2. Dispositif d'accueil (1) selon la revendication 1, caractérisé par le fait qu'un moyen élastique (91) est disposé entre l'épaulement (90) et la manette (74) pour
solliciter la manette (74) dans une position stable rabattue ou déployée.
3. Dispositif d'accueil (1) selon la revendication 2, caractérisé par le fait que le moyen élastique (91) comprend une coupelle (92), avec une face concave (93) opposée
à une face convexe (94).
4. Dispositif d'accueil (1) selon la revendication 3, caractérisé par le fait que la face concave (93) est tournée vers la manette (74), la face convexe (94) étant
tournée vers l'épaulement.
5. Dispositif d'accueil (1) selon la revendication 3 ou 4, caractérisé par le fait que la coupelle (92) est réalisée avec une matière plastique.
6. Dispositif d'accueil (1) selon l'une des revendications 1 à 5, caractérisé par le fait que la manette (74) présente une première (95) et une deuxième (96) branches au niveau
de l'articulation (75), les branches (95, 96) portant la surface de came (85).
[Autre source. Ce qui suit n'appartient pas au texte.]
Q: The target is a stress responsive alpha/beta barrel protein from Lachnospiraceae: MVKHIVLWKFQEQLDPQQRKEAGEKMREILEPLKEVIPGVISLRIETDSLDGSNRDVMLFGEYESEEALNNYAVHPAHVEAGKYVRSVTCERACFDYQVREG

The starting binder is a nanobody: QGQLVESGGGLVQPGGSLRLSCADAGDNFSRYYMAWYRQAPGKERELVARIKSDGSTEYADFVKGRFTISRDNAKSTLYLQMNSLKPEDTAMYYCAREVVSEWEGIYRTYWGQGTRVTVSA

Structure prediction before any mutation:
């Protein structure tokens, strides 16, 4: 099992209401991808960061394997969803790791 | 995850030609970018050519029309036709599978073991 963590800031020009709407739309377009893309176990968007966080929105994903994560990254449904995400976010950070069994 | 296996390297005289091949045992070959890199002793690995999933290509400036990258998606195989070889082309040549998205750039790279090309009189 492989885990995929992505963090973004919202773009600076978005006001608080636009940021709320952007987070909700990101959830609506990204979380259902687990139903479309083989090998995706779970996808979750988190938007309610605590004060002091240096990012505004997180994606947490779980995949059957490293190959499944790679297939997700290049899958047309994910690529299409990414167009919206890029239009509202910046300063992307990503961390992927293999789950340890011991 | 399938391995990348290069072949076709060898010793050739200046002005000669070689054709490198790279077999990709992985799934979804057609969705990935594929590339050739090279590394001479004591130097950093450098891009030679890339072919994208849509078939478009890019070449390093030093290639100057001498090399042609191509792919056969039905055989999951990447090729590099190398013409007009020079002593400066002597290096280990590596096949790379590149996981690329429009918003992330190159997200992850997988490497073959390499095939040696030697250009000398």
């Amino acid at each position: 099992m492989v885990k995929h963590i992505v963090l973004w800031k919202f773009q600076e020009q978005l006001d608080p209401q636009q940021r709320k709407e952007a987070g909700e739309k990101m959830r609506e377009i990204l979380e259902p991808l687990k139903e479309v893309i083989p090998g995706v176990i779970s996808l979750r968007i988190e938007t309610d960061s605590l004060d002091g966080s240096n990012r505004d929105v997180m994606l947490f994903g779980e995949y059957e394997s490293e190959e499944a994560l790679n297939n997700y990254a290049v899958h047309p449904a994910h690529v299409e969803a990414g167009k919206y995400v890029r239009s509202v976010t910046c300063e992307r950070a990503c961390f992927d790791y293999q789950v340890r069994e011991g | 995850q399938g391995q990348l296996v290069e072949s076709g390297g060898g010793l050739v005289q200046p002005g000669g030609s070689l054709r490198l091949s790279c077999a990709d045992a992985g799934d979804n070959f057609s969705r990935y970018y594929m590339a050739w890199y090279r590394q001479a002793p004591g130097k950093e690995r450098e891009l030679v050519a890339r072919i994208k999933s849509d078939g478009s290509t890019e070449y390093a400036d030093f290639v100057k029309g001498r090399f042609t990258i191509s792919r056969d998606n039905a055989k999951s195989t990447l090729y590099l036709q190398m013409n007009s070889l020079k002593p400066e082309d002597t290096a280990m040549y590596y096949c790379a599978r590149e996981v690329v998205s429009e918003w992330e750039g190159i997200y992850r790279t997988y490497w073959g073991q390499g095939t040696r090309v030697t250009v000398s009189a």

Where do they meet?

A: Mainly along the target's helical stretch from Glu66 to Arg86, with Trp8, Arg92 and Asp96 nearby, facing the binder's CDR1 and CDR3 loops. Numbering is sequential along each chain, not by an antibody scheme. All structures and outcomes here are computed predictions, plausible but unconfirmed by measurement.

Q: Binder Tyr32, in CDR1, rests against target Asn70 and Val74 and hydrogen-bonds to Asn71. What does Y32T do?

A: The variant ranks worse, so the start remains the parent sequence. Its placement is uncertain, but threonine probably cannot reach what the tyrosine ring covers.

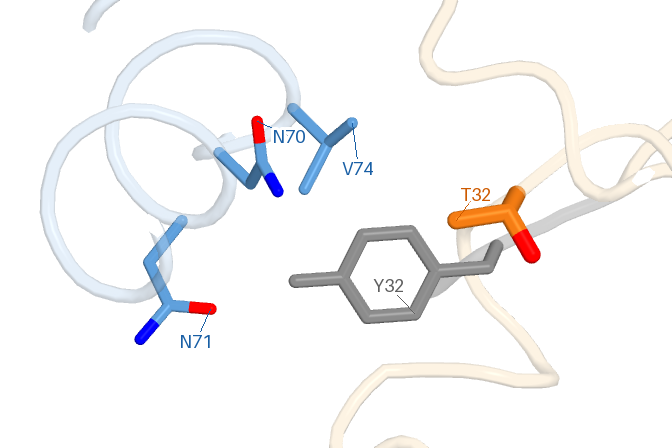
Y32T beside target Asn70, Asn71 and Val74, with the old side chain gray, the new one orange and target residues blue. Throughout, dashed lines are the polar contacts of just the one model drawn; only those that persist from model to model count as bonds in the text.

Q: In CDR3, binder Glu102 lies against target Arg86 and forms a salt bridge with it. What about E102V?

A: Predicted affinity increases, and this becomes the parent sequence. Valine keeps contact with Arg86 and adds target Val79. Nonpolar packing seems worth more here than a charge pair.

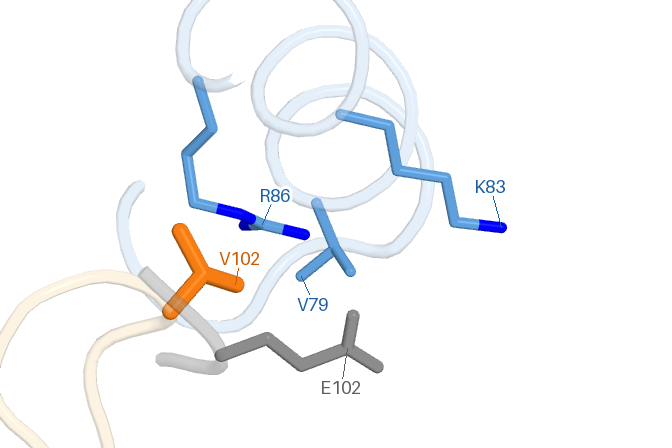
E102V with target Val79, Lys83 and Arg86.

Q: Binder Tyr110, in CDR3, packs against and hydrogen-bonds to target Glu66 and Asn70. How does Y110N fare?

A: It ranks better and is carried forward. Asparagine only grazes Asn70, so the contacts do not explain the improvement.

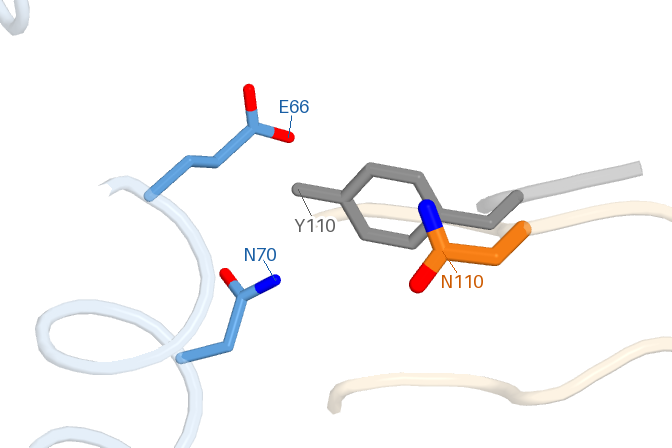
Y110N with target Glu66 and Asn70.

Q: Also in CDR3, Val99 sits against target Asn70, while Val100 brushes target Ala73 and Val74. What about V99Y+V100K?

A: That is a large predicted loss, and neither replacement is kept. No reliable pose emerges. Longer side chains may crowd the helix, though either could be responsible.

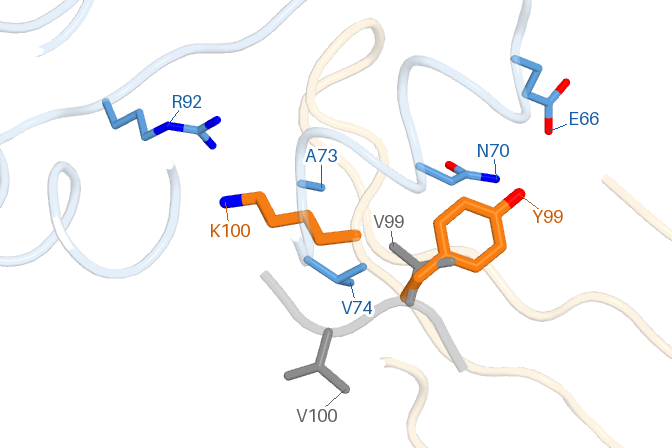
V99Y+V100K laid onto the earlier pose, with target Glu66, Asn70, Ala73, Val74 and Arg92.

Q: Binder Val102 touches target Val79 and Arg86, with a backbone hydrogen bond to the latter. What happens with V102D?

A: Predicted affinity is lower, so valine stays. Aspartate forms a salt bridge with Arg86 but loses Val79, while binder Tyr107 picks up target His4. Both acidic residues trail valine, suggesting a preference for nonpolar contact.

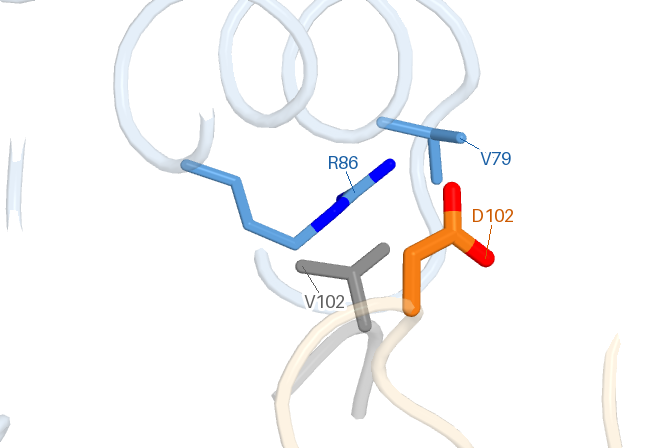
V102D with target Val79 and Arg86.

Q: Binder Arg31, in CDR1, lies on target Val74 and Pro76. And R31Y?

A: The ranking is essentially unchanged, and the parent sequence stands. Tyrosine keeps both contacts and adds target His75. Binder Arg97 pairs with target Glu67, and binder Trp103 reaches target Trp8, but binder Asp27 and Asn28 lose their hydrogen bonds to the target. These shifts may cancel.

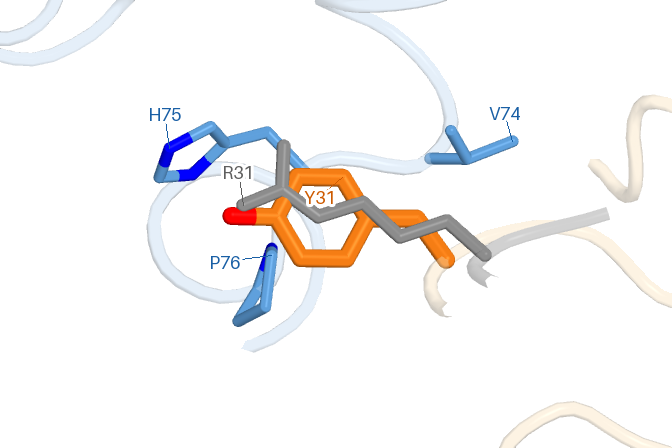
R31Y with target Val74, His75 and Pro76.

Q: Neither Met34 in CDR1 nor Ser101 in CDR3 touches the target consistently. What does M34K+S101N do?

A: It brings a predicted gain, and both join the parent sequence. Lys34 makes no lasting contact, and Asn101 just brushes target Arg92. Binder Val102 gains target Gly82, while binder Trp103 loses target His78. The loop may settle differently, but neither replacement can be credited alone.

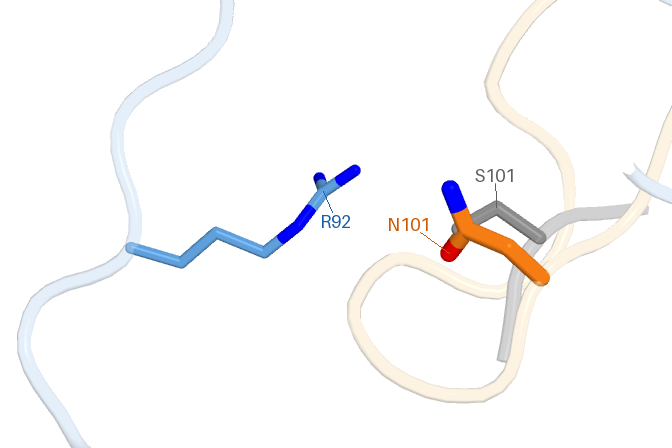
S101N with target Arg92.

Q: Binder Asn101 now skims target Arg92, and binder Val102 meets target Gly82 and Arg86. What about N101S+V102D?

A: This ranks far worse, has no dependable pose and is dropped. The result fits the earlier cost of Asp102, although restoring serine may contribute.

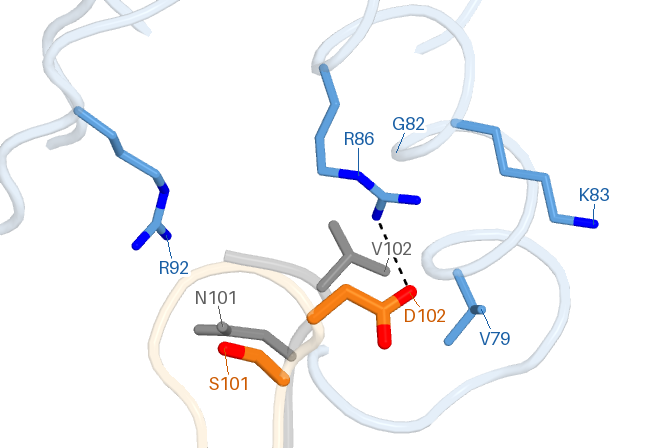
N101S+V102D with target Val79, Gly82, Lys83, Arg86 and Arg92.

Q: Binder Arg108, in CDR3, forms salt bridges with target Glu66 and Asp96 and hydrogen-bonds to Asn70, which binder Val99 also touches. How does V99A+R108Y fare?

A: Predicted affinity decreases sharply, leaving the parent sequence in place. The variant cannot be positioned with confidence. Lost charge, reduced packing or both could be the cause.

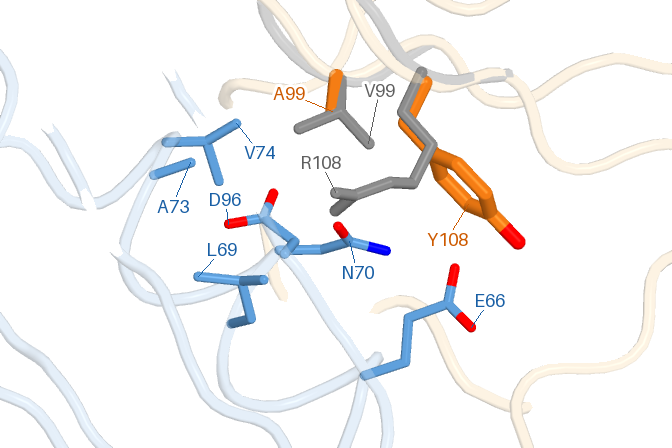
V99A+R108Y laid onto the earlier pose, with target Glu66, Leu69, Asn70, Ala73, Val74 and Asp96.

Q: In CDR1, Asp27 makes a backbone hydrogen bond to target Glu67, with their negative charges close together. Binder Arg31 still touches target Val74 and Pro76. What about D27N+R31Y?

7. Dispositif d'accueil (1) selon l'une des revendications 1 à 6, caractérisé par le fait que la surface de came (85) de la manette (74) présente une portion d'extrémité (100),
laquelle est droite ou légèrement convexe, ainsi qu'une première (101) et une deuxième
(102) portions latérales reliées à la portion d'extrémité (100) par des premier (103)
et deuxième (104) raccords, les portions latérales (101, 102) étant ménagées chacune
respectivement sur une première (105) ou une deuxième (106) face de la manette (74),
les faces (105, 106) étant opposées l'une par rapport à l'autre.
8. Dispositif d'accueil (1) selon l'une des revendications 1 à 7, caractérisé par le fait qu'il comprend un élément d'appui arrière (40) et une butée (60), la vis (70) permettant
de serrer la butée (60) sur l'élément d'appui arrière (40).
9. Dispositif d'accueil (1) selon l'une des revendications 1 à 8, caractérisé par le fait qu'il comprend une assise (3).